The five stages -- denial, anger, bargaining, depression, and acceptance -- are a part of the framework...They are tools to help us frame and identify what we may be feeling. -- Elisabeth Kubler-Ross (with apologies for my edits that completely change her point)
It's not denial. I'm just selective about the reality I accept. -- Bill Watterson
IM Maryland is coming. Whether I'm ready or not. And that fact alone brings on all sorts of feelings...denial (no way, I have plenty of time), anger (get away from me, I'm so freakin' irritated), bargaining (just let me get through this workout and I'll feel a little better), depression (there's no way I'm going to make it), and acceptance (it is coming, it will happen, I will be OK).
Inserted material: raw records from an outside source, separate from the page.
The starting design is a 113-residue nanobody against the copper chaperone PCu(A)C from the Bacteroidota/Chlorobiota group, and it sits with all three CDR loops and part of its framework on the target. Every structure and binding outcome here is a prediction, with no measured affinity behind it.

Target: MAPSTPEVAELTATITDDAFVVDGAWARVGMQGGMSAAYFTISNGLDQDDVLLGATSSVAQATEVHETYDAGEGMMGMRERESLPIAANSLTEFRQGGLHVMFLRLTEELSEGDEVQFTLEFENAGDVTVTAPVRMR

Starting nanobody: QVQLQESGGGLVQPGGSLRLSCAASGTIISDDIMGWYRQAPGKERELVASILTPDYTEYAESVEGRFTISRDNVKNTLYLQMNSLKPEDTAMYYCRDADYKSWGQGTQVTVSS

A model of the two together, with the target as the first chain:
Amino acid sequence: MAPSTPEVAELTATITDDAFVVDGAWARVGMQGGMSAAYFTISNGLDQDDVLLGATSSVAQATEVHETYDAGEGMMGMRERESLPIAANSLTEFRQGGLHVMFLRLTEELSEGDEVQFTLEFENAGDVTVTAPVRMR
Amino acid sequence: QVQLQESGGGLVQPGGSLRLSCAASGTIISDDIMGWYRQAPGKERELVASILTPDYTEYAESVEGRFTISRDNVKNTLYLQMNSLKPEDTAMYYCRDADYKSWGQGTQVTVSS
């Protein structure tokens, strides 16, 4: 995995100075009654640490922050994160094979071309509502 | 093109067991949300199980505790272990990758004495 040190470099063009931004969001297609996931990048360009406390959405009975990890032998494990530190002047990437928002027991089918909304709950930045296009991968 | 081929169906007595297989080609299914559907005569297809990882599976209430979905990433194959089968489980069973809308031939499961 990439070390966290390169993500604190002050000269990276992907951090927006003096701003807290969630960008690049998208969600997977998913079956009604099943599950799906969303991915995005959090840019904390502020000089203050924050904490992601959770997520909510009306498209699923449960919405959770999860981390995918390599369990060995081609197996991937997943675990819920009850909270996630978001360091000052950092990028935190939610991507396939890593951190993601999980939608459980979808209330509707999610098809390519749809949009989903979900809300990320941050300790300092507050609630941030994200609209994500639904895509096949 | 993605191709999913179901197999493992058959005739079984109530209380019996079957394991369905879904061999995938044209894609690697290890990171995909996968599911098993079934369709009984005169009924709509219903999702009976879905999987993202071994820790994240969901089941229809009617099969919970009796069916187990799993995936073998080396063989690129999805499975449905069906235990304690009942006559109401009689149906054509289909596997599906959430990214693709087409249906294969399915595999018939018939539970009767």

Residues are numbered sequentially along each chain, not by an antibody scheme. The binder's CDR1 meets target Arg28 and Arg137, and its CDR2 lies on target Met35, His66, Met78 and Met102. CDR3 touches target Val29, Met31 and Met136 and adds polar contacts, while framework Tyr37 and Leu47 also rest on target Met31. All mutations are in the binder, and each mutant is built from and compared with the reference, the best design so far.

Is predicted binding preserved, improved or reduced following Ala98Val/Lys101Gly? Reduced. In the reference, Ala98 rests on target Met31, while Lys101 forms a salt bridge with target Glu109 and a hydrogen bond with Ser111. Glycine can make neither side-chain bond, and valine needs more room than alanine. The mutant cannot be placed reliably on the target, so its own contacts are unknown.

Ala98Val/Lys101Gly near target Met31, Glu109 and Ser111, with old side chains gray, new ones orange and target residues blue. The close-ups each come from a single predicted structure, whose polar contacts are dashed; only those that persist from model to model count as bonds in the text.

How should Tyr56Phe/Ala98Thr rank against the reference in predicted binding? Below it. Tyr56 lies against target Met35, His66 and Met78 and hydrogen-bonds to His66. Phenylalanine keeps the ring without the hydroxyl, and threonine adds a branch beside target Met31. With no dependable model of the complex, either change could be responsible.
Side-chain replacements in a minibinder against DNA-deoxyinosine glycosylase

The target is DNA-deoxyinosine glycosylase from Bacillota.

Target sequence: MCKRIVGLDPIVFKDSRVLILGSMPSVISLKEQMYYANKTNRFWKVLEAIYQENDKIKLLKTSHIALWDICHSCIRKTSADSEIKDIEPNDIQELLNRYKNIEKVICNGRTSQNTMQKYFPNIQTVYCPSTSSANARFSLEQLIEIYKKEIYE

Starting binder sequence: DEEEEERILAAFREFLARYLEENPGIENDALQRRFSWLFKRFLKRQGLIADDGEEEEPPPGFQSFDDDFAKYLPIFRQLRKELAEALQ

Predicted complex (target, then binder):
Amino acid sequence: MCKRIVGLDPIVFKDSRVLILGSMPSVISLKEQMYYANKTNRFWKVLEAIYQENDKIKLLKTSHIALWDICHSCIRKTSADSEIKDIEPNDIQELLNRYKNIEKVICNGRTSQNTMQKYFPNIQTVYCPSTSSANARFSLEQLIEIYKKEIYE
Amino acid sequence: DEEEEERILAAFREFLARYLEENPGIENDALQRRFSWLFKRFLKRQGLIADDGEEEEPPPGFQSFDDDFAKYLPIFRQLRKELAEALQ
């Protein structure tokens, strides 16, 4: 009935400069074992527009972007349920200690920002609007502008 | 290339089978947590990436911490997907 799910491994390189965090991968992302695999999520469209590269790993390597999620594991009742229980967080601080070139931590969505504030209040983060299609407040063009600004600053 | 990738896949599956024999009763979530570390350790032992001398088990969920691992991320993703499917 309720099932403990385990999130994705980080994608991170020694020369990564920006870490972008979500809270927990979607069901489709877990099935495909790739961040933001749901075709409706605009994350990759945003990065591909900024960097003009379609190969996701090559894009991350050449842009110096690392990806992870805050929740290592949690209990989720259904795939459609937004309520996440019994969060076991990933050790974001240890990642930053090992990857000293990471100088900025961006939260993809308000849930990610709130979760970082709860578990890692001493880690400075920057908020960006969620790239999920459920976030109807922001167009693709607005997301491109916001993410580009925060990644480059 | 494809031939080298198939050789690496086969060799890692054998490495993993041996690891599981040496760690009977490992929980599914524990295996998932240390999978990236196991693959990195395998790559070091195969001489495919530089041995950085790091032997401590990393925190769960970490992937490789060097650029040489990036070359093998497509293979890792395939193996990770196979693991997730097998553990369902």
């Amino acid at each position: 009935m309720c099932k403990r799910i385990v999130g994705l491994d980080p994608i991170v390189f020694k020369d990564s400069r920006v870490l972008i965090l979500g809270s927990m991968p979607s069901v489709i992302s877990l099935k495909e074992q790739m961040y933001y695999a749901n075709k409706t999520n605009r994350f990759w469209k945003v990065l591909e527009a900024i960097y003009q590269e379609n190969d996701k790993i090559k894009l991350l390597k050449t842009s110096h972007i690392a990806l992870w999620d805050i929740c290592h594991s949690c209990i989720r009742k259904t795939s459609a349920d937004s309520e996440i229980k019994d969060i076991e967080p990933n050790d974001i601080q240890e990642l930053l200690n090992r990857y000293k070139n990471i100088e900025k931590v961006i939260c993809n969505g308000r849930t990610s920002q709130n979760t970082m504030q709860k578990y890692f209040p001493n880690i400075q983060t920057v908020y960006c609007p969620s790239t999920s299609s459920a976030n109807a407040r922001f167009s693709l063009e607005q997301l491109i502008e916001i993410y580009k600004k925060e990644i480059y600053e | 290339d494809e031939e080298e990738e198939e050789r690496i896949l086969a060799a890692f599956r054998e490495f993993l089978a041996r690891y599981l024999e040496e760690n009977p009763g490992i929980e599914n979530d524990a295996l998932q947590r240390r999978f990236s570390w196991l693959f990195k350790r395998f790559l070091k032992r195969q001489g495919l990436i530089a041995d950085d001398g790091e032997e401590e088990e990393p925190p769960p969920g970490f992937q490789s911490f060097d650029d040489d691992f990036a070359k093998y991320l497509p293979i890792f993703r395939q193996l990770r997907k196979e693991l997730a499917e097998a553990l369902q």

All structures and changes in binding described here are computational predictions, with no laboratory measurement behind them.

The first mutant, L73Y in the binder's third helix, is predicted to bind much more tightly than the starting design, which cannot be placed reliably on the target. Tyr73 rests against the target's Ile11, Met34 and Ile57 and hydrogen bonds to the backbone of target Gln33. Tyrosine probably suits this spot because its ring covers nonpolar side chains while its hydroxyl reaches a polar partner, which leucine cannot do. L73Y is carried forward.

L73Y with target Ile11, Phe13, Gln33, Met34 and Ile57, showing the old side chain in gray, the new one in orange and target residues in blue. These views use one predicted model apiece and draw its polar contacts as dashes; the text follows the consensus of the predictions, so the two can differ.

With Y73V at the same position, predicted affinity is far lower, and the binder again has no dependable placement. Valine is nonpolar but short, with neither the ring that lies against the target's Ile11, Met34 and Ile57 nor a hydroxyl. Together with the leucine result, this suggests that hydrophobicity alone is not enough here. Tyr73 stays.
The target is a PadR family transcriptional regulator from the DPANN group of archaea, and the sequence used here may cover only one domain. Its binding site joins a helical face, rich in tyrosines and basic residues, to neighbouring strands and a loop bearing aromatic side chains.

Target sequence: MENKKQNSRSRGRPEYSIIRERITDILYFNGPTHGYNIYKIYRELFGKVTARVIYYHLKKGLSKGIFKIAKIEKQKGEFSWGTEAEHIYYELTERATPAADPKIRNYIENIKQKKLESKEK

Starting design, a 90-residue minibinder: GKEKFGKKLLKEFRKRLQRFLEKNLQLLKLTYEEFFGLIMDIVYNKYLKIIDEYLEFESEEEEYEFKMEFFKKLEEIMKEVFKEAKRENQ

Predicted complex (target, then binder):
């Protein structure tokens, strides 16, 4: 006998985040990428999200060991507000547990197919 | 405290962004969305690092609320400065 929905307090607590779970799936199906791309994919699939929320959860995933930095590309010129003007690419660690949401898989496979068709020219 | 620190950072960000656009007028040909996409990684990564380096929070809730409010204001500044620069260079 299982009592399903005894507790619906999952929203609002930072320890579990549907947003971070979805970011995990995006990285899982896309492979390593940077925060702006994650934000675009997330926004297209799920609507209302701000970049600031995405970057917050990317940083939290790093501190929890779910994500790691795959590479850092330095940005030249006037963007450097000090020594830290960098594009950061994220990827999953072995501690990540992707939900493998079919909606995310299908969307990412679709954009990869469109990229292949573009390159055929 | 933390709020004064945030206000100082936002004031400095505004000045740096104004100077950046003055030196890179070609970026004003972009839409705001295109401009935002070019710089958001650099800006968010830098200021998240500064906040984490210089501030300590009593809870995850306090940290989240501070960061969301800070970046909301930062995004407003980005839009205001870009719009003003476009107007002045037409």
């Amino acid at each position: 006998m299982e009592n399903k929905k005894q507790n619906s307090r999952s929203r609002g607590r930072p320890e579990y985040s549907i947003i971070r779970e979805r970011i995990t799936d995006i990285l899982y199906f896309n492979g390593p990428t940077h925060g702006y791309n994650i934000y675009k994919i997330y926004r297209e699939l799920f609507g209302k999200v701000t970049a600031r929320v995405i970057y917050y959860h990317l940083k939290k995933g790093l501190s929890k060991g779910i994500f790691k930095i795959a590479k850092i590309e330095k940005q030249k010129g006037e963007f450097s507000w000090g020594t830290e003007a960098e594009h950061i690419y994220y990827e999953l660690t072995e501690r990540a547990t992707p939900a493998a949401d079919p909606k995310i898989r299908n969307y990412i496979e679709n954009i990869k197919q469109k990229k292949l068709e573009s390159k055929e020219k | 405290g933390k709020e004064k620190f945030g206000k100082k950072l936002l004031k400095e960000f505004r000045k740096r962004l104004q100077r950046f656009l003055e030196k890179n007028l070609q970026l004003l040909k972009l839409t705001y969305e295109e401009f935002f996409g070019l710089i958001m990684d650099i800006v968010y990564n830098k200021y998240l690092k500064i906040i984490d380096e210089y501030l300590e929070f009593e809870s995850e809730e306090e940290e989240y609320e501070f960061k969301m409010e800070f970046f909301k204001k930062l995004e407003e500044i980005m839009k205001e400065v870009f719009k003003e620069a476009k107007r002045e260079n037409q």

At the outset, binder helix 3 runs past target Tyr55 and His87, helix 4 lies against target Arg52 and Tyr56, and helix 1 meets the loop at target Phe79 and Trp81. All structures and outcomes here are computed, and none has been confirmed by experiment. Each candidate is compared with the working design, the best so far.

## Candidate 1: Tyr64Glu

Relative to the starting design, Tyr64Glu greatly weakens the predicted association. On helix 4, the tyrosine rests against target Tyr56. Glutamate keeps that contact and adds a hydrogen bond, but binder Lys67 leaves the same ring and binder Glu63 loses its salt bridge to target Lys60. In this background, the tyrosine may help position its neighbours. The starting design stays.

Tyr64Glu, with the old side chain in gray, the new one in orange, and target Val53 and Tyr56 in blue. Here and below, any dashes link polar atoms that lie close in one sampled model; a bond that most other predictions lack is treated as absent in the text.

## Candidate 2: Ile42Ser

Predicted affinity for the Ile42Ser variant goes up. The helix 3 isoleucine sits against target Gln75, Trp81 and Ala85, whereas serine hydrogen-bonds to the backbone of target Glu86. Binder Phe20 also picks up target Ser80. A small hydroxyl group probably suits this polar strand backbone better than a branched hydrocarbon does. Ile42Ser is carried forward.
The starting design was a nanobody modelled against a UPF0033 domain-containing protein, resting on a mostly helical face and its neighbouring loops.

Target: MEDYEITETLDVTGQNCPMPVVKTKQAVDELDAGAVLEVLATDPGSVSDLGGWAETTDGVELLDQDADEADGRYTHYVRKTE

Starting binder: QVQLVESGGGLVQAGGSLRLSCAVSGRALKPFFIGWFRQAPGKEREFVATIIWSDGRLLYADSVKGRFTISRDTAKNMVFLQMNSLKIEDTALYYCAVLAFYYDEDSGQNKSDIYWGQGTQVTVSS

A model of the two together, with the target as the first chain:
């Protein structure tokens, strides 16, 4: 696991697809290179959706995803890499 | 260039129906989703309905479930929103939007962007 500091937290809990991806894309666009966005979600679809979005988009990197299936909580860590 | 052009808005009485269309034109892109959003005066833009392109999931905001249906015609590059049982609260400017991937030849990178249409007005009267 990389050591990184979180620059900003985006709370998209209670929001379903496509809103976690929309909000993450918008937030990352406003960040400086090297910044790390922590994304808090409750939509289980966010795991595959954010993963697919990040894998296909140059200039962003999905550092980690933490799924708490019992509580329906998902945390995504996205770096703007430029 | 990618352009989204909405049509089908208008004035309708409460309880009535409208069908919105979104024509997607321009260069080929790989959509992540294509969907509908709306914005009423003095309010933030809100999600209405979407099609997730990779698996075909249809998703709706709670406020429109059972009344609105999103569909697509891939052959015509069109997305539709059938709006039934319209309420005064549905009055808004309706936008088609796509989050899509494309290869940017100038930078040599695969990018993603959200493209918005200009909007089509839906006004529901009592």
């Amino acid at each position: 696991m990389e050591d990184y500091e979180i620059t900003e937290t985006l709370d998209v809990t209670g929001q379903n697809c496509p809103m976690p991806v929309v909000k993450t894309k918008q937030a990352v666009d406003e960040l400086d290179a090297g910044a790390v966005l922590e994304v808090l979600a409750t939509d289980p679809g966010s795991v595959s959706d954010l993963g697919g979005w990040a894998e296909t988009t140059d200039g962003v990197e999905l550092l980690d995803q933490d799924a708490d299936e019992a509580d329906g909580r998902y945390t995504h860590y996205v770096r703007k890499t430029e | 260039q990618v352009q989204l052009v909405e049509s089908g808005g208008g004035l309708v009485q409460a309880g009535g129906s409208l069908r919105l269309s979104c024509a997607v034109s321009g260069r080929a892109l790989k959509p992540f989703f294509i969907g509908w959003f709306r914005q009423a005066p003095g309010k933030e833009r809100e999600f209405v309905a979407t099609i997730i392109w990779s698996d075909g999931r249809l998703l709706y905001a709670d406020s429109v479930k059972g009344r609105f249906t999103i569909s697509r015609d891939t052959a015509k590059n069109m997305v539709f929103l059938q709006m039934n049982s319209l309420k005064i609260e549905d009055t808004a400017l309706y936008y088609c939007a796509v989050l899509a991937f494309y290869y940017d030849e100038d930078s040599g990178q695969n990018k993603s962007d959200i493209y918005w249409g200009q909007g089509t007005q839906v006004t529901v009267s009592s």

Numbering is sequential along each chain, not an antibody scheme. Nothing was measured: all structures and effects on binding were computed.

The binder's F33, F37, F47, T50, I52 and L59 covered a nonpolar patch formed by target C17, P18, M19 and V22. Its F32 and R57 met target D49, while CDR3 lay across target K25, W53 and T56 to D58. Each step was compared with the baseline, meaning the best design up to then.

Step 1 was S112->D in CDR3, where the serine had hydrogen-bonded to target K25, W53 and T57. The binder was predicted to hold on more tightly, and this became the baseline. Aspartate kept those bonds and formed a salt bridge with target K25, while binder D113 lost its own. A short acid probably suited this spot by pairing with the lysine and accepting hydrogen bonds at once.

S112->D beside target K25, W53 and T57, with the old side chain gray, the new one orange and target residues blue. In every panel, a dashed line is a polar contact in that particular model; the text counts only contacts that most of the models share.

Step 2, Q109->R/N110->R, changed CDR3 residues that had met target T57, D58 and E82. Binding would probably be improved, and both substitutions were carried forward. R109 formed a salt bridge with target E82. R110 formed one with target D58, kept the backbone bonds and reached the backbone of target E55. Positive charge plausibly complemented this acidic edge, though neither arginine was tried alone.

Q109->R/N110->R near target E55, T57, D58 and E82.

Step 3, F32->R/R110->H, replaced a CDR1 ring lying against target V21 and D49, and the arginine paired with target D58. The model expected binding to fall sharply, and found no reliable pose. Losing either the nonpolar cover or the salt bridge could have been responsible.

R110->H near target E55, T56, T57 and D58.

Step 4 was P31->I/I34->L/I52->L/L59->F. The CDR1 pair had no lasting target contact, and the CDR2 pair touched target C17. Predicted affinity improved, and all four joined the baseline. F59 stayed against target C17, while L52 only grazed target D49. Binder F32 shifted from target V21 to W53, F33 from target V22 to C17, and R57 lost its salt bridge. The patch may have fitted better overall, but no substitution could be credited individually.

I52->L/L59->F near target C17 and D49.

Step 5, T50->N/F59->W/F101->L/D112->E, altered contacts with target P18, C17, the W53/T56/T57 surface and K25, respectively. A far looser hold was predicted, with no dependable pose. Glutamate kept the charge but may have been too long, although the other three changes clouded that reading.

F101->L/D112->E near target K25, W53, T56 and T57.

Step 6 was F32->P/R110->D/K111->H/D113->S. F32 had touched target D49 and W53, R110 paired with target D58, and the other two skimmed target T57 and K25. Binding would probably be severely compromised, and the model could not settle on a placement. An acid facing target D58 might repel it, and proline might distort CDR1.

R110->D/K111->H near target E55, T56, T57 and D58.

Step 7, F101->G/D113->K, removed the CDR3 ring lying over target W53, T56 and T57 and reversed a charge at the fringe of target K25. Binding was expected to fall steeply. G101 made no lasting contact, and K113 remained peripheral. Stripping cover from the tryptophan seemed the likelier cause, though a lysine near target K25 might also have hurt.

In so many ways, I feel a lot less ready than I felt for IM Louisville last year. On the other hand, I've had some much better workouts than I had last year -- more long bikes, etc. I should feel better, but I actually feel a lot more nervous than last year. Maybe because this year has been pretty miserable -- starting with the DNF at Louisville, then the hypothermia incident in March, and as recently as dropping a drawer on my foot in August...there have been so many random things that have made me question my ability. On the other hand, and on certain days, I know I can do it. I can. It's just really hard to select those days over the dark days where I feel that I can't.
Part of this inability to make the positive choice could be because I'm. SO. Flippin. Tired. But that's good - I should be happy because being tired means my training is coming together. I get to rest when I taper. But I think more so that my inability to make the positive choice about my success all the time is something deeper and darker...and I only have a few weeks to get over the darkness and be ready to make the positive choice on race day. Because it will be a battle of mind over body, and I want my mind to win.